Every year, many businesses repeat the same mistake when it comes to tax planning.
They wait too long.
In 2026, tax planning mistakes Australia businesses make are often not due to lack of effort — but poor timing.
The Most Common Mistake
The biggest mistake is leaving tax planning until the last minute.
By June, many of the most effective strategies are no longer available. Business owners may rush decisions or miss opportunities entirely.
Why Timing Is Critical
Tax planning is not something that should happen at the end of the financial year.
It should be an ongoing process that begins months in advance. This allows businesses to review their financial position and implement strategies effectively.
What Businesses Should Be Doing Now
At this stage of the year, businesses should be:
- Reviewing financial performance
- Estimating tax obligations
- Planning super contributions
- Assessing expenses and deductions
- Reviewing financial structures
These actions provide a clearer picture and more flexibility.

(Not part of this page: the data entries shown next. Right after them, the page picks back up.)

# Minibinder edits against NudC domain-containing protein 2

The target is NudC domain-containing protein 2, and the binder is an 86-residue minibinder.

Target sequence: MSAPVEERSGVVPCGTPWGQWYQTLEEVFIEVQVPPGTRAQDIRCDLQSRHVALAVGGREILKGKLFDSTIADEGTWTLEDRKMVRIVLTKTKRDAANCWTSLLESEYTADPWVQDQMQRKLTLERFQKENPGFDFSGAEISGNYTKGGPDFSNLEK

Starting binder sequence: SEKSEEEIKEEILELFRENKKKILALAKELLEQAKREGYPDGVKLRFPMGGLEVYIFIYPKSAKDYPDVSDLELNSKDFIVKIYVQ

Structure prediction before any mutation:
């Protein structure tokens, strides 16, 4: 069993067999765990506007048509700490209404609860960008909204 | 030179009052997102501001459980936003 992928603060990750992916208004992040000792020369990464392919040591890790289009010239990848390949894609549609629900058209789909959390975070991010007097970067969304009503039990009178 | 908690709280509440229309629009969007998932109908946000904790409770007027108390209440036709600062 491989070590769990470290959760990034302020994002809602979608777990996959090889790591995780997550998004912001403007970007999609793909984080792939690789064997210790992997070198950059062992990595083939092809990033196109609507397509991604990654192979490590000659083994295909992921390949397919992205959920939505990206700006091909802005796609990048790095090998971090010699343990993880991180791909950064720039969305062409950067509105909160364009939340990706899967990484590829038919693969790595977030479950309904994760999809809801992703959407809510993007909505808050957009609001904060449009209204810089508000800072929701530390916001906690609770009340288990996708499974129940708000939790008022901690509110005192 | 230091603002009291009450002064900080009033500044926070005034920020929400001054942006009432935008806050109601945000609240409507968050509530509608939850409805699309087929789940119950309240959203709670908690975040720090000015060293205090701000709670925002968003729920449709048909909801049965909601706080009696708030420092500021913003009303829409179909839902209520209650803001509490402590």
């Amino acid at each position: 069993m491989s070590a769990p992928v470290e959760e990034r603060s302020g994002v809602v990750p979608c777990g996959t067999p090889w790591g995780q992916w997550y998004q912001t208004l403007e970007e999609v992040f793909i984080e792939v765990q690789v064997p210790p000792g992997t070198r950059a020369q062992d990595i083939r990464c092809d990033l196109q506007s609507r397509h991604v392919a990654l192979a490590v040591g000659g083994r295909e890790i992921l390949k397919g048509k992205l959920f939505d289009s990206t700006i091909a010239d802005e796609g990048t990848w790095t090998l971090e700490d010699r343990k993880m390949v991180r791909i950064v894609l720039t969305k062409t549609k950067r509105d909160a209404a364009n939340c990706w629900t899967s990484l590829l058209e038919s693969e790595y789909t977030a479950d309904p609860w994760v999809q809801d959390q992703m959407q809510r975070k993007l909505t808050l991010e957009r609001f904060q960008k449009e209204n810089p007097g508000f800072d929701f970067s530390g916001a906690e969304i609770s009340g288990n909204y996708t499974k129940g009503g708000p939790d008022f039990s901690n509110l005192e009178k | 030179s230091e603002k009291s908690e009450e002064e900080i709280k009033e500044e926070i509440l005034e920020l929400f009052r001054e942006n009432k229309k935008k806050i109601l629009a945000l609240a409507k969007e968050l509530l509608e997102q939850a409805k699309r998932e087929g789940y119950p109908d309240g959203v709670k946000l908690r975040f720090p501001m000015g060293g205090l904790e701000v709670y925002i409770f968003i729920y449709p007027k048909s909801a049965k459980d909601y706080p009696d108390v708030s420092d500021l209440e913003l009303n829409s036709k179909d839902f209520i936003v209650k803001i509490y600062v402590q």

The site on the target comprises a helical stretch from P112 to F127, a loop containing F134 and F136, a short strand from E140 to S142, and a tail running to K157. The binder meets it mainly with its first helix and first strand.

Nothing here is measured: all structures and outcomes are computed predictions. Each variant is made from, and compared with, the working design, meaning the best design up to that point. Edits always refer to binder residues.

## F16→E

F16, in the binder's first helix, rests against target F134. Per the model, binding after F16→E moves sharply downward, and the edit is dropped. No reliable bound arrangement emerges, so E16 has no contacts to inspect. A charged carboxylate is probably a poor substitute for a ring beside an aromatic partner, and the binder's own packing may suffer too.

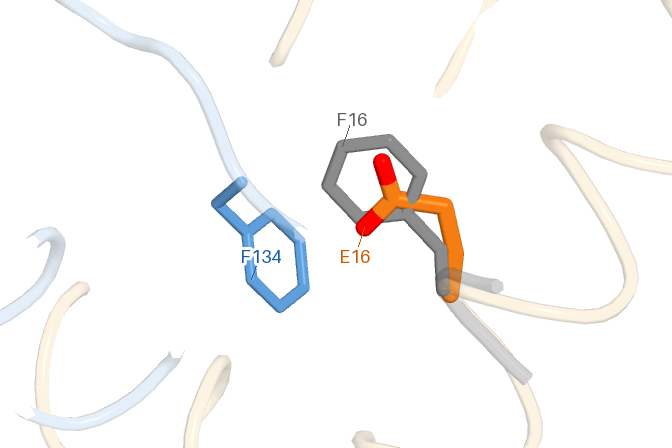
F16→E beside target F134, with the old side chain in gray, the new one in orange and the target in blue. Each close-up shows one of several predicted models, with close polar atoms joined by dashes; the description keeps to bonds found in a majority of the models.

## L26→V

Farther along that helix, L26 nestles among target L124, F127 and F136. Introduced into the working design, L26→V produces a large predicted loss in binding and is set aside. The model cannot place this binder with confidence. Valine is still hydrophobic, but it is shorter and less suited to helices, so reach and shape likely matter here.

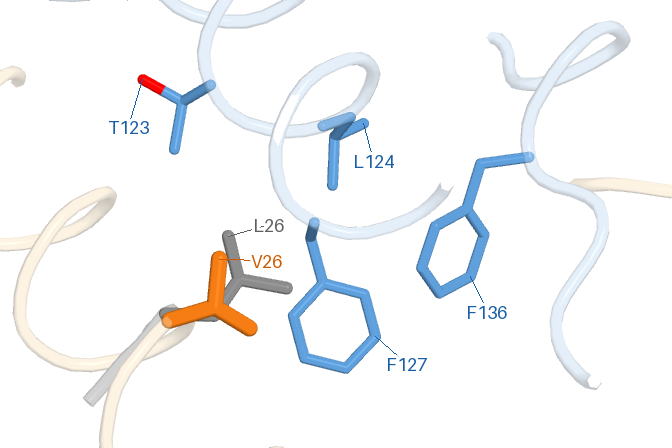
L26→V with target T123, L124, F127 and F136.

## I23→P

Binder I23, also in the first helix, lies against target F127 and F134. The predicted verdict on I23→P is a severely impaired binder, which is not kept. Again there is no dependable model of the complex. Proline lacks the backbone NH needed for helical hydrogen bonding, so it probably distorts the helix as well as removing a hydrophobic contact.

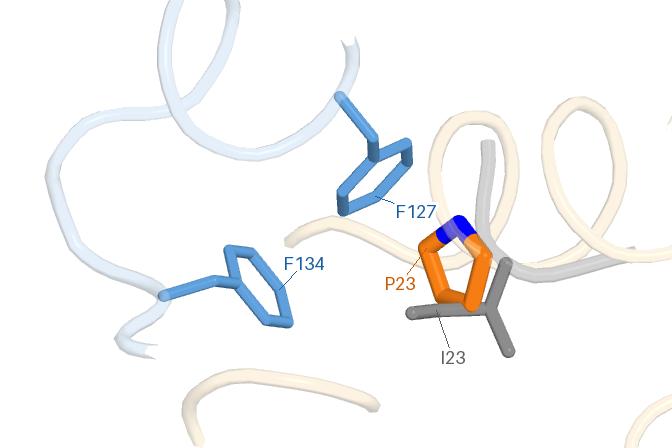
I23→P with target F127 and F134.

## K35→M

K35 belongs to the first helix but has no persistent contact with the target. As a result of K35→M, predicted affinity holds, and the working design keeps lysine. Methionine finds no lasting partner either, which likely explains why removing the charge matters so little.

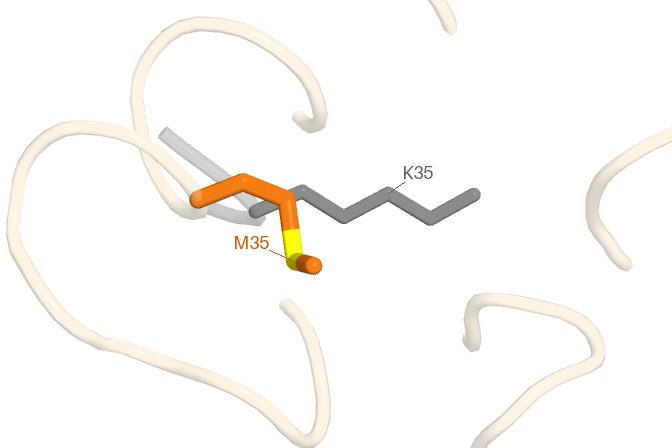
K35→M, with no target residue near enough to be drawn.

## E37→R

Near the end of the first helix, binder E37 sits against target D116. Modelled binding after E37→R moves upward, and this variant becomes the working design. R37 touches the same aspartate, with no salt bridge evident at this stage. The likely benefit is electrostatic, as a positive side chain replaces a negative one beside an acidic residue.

How Early Star Partners Helps
At Early Star Partners, we help clients avoid tax planning mistakes Australia businesses commonly make.
Our approach includes:
- Early tax planning strategies
- Financial analysis
- Compliance support
- Ongoing advisory
We ensure our clients are prepared well before EOFY, giving them more control over their financial outcomes.
Because when it comes to tax — timing is everything.